--- SOURCE RECORDS ---
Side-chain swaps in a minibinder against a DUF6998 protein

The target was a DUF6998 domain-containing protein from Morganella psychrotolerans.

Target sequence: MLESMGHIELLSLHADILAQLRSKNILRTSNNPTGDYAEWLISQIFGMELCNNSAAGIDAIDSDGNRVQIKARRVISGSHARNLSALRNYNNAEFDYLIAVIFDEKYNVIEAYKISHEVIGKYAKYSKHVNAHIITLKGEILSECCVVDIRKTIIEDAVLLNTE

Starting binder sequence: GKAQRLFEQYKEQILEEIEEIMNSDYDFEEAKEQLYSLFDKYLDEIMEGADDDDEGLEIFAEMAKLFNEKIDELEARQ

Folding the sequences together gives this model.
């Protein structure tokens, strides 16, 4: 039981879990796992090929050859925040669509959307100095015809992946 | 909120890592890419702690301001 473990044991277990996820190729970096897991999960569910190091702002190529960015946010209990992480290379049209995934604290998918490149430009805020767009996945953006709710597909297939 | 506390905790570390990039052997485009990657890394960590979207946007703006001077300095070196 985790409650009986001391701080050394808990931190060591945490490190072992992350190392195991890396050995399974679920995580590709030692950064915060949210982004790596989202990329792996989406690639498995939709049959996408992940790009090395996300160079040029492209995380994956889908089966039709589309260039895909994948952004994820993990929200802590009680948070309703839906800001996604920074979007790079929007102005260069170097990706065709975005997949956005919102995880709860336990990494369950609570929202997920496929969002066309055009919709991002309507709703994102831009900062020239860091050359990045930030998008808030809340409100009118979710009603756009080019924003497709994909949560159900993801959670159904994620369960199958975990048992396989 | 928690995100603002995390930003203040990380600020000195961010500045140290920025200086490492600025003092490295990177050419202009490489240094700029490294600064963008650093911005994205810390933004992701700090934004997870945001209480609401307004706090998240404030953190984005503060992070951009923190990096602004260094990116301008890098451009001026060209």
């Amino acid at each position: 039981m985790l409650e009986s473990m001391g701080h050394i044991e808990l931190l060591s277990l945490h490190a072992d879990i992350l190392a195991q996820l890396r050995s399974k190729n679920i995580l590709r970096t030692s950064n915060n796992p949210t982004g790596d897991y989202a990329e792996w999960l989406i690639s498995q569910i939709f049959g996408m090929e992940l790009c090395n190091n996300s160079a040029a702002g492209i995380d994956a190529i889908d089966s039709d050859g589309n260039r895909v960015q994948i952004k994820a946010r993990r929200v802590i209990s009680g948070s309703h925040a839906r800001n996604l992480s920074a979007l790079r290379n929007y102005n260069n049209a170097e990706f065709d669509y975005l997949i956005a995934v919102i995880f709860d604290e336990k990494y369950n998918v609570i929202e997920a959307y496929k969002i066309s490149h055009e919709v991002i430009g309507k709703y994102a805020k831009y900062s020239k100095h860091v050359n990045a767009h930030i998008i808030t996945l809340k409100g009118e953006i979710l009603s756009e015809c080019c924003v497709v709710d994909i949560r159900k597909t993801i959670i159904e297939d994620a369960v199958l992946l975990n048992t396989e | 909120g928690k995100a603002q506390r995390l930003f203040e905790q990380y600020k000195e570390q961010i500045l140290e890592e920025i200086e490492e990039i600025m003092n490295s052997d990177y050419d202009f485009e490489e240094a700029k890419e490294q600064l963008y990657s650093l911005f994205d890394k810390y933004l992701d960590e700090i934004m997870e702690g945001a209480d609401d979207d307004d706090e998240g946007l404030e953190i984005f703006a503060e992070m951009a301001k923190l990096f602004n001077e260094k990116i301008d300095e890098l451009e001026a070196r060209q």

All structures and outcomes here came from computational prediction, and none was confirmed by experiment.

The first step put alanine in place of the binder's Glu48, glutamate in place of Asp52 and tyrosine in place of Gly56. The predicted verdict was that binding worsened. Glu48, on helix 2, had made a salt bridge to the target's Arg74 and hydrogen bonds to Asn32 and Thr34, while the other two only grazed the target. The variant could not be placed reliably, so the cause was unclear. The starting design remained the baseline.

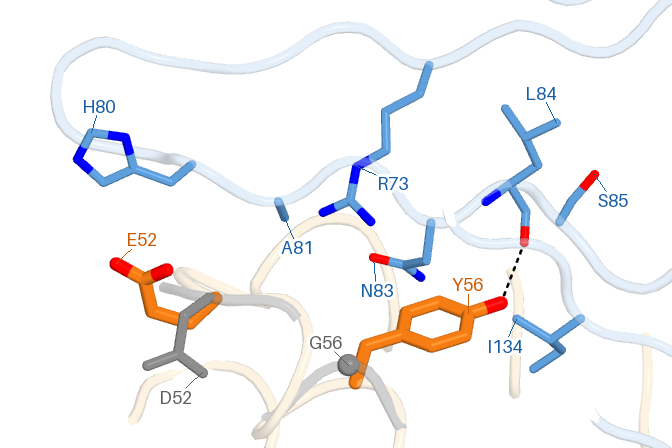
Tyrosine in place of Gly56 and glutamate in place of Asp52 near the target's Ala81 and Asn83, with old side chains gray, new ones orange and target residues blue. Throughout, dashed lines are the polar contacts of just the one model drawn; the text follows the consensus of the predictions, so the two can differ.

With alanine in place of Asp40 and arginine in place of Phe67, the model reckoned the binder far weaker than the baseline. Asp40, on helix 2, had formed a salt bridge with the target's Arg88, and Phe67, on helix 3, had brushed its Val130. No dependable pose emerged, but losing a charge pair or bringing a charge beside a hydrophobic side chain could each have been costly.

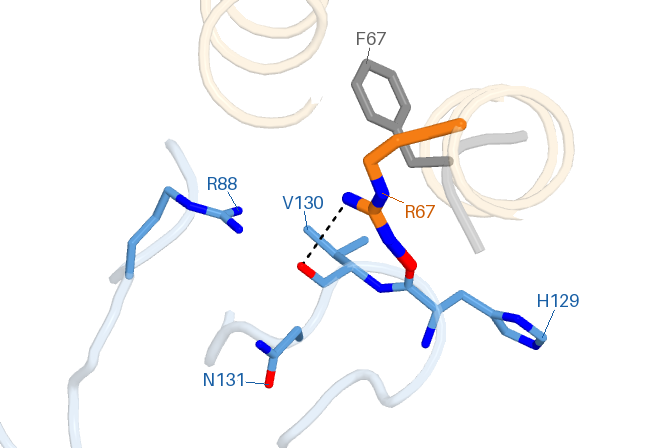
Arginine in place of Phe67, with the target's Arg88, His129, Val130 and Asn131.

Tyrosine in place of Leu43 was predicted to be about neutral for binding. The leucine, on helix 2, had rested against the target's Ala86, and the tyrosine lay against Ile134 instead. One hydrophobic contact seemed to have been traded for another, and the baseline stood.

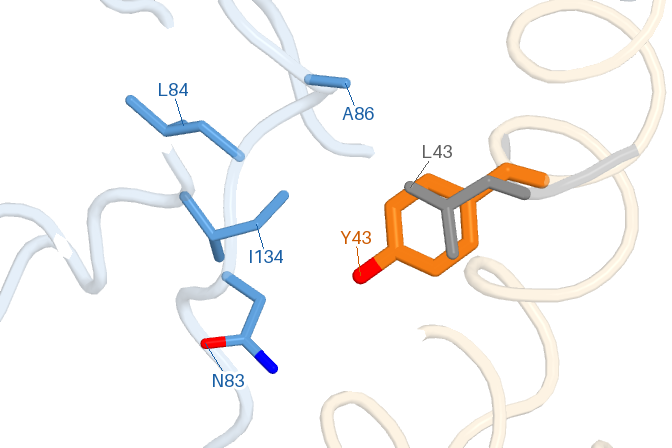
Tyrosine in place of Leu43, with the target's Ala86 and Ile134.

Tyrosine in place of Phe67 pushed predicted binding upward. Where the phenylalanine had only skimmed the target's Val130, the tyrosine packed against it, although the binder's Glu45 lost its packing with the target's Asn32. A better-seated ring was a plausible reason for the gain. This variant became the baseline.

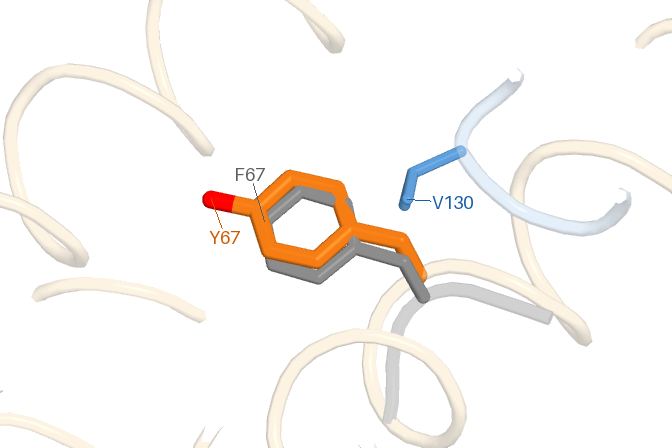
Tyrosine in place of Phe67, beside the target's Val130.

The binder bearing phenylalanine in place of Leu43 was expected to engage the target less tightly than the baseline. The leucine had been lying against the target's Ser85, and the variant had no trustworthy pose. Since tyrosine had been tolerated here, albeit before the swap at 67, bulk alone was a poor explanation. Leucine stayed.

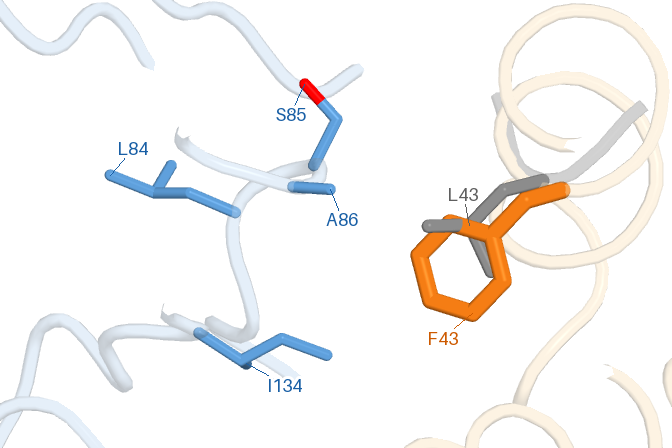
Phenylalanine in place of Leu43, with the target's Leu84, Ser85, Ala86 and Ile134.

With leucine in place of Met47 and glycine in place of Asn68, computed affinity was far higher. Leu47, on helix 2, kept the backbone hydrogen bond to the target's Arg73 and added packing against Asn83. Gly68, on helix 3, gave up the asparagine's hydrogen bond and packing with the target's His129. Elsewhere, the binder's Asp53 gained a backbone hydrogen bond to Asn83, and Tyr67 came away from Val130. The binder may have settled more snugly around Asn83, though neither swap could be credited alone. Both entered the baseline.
---
- **PROBLEM REQUIREMENTS**
Your task is to set down exactly the lines that run from the line holding "Tyrosine in place of Phe67 pushed" through the close of the entries, including both ends. Pictures stay out.

- **OUTPUT BELOW**
Tyrosine in place of Phe67 pushed predicted binding upward. Where the phenylalanine had only skimmed the target's Val130, the tyrosine packed against it, although the binder's Glu45 lost its packing with the target's Asn32. A better-seated ring was a plausible reason for the gain. This variant became the baseline.

Tyrosine in place of Phe67, beside the target's Val130.

The binder bearing phenylalanine in place of Leu43 was expected to engage the target less tightly than the baseline. The leucine had been lying against the target's Ser85, and the variant had no trustworthy pose. Since tyrosine had been tolerated here, albeit before the swap at 67, bulk alone was a poor explanation. Leucine stayed.

Phenylalanine in place of Leu43, with the target's Leu84, Ser85, Ala86 and Ile134.

With leucine in place of Met47 and glycine in place of Asn68, computed affinity was far higher. Leu47, on helix 2, kept the backbone hydrogen bond to the target's Arg73 and added packing against Asn83. Gly68, on helix 3, gave up the asparagine's hydrogen bond and packing with the target's His129. Elsewhere, the binder's Asp53 gained a backbone hydrogen bond to Asn83, and Tyr67 came away from Val130. The binder may have settled more snugly around Asn83, though neither swap could be credited alone. Both entered the baseline.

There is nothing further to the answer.